Saved entries:
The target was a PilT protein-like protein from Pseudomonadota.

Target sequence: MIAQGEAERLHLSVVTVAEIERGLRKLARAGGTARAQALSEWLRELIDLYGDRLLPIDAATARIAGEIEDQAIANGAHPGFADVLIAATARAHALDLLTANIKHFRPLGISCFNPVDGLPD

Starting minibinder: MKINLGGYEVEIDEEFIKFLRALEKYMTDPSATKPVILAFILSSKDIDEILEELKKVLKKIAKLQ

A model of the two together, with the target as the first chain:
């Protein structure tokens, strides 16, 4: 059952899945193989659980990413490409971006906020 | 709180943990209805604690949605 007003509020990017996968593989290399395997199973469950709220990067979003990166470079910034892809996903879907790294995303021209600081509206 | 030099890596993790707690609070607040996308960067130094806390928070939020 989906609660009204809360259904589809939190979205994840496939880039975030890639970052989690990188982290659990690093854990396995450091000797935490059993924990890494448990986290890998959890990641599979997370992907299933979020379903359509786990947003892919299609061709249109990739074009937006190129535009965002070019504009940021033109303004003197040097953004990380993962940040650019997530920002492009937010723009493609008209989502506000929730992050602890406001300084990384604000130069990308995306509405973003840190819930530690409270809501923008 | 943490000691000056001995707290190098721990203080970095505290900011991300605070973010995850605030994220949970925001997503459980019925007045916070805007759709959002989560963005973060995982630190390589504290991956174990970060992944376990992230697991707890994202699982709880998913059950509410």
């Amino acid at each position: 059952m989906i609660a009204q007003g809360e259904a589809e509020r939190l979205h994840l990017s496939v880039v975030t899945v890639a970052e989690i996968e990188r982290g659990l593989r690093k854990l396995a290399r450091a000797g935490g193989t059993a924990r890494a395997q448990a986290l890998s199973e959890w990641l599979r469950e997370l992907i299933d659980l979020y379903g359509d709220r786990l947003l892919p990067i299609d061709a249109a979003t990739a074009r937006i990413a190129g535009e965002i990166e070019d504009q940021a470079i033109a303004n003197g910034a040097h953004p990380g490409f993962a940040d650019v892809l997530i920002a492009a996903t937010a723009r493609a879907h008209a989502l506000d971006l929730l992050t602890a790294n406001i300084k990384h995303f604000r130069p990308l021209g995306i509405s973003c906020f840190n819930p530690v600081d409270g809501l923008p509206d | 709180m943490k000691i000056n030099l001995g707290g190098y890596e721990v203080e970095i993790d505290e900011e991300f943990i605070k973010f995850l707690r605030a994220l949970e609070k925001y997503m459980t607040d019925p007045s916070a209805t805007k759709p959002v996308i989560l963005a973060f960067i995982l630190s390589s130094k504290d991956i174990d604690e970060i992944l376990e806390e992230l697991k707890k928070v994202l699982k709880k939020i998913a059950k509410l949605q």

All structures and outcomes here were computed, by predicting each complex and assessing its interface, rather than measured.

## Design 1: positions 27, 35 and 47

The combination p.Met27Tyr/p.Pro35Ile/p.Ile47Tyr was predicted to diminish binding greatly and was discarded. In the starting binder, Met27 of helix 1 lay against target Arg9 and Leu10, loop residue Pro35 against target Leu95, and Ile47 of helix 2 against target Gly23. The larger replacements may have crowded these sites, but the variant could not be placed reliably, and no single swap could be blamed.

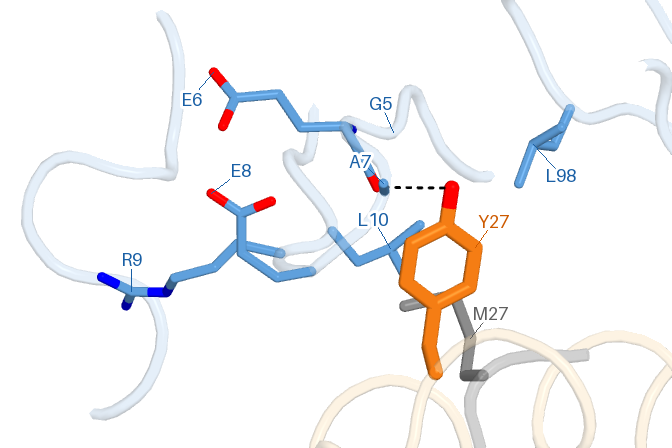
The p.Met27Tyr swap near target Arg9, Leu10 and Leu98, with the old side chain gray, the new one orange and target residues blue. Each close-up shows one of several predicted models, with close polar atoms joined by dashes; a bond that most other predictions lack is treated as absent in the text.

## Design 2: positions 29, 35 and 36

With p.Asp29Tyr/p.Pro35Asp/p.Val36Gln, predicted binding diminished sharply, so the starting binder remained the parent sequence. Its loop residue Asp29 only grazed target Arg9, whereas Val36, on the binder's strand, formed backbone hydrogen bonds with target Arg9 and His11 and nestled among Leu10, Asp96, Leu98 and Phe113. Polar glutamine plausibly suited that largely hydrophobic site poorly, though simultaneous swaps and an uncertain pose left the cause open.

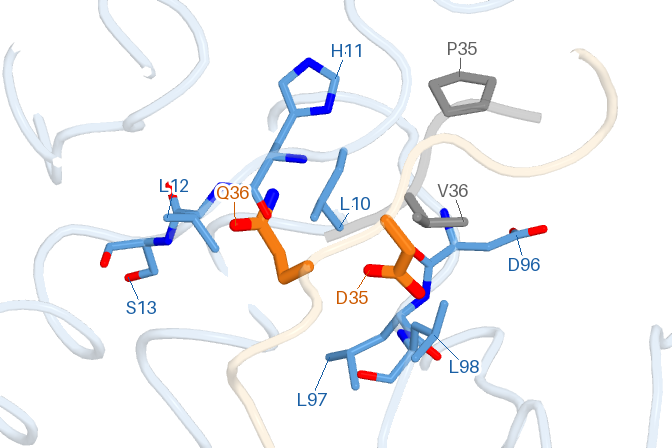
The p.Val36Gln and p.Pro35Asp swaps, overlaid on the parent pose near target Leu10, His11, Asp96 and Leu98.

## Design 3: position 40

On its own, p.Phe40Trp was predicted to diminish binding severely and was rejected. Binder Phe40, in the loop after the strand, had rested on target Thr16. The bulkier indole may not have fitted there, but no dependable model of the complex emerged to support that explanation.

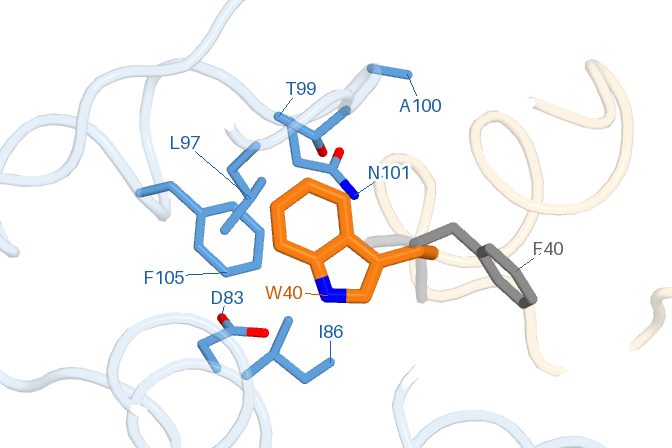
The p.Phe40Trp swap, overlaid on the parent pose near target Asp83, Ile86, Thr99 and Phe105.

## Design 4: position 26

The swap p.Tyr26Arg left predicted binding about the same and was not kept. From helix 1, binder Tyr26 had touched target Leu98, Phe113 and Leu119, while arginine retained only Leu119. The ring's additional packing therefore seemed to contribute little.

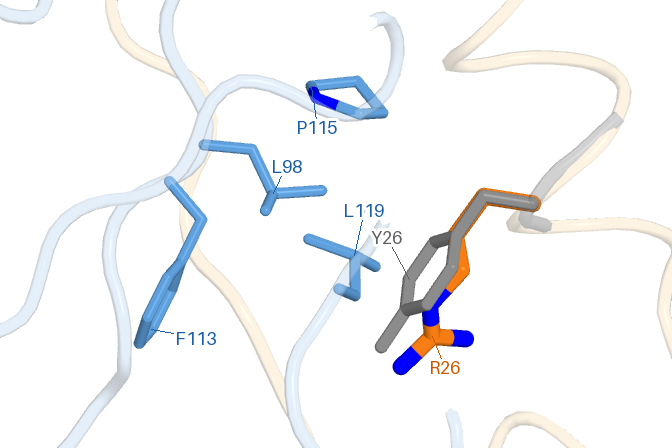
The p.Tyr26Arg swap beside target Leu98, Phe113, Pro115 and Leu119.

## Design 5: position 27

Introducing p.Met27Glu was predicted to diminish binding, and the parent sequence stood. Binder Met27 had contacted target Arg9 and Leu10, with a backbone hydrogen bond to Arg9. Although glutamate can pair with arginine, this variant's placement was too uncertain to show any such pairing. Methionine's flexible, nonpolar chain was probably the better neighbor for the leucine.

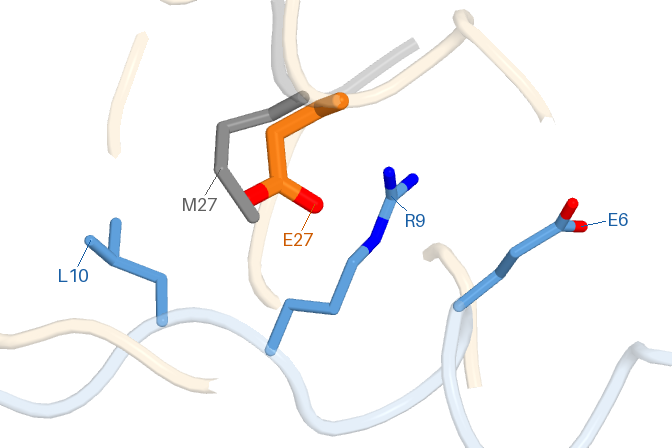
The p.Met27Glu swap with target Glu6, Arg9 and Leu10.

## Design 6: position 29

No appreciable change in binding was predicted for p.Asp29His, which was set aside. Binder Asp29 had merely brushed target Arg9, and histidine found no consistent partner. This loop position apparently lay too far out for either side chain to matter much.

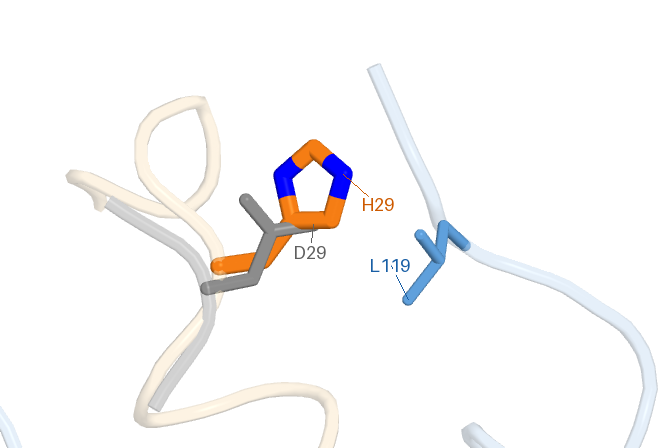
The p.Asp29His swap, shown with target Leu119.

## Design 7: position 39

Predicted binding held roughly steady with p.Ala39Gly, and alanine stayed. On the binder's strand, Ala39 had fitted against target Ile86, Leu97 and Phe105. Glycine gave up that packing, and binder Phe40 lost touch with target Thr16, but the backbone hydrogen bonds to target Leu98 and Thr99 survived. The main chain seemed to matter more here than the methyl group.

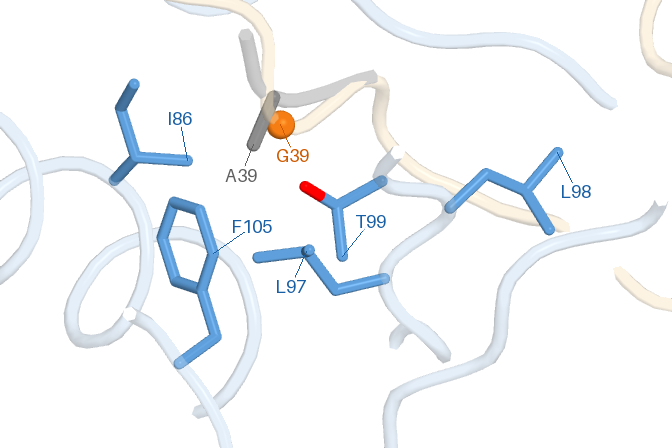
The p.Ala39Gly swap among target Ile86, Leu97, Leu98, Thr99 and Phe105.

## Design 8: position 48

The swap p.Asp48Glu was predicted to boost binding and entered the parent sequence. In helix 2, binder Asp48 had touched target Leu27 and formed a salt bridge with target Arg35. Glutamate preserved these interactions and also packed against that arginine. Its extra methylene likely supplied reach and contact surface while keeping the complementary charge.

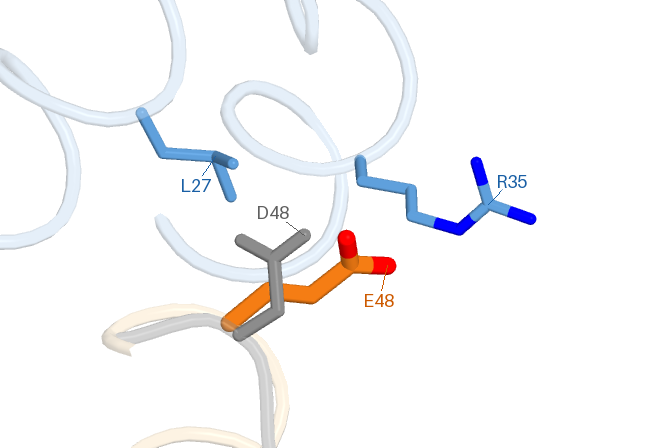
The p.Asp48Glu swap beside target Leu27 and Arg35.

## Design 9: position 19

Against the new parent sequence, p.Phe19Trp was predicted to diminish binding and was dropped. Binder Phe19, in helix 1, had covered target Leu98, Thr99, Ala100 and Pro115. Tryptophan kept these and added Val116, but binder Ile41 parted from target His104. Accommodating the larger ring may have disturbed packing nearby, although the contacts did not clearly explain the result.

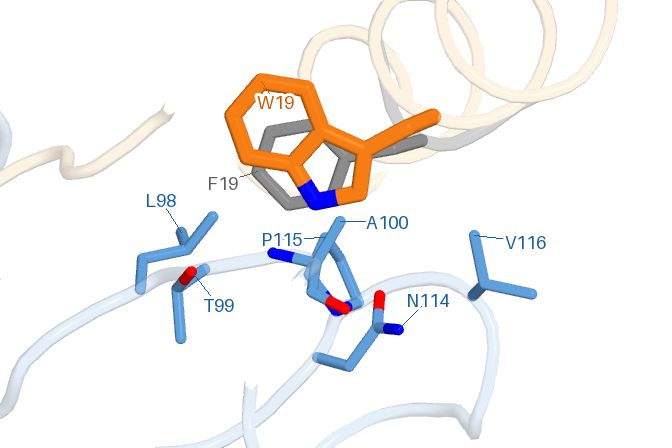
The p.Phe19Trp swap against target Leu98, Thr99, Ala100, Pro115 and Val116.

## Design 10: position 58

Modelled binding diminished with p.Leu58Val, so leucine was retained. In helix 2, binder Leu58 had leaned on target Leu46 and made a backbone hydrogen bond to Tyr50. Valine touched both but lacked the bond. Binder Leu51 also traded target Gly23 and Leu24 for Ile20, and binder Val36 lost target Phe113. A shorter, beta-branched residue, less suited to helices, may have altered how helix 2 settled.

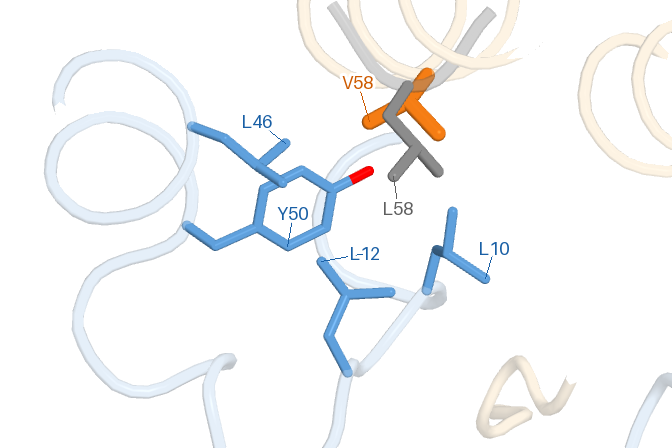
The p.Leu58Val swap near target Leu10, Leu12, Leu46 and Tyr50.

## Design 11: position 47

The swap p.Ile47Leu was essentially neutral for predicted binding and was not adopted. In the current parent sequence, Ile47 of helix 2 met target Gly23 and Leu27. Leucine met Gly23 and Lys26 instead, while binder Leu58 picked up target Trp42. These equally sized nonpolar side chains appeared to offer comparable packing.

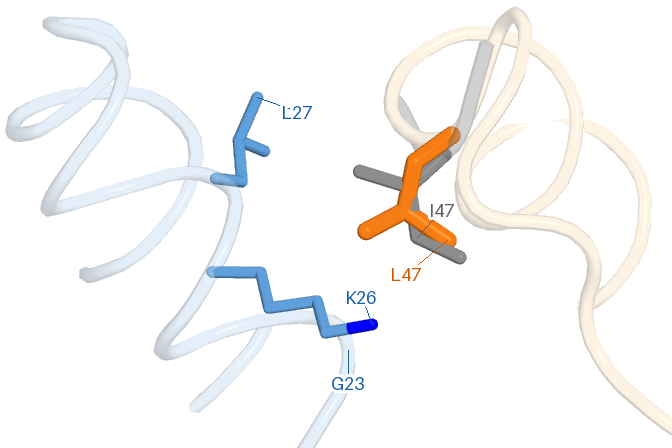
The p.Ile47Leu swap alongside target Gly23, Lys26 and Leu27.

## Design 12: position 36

**PROMPT**
Collect every line from the records above that contains the word "pose".

**EXERCISE RESULT**
With p.Asp29Tyr/p.Pro35Asp/p.Val36Gln, predicted binding diminished sharply, so the starting binder remained the parent sequence. Its loop residue Asp29 only grazed target Arg9, whereas Val36, on the binder's strand, formed backbone hydrogen bonds with target Arg9 and His11 and nestled among Leu10, Asp96, Leu98 and Phe113. Polar glutamine plausibly suited that largely hydrophobic site poorly, though simultaneous swaps and an uncertain pose left the cause open.
The p.Val36Gln and p.Pro35Asp swaps, overlaid on the parent pose near target Leu10, His11, Asp96 and Leu98.
The p.Phe40Trp swap, overlaid on the parent pose near target Asp83, Ile86, Thr99 and Phe105.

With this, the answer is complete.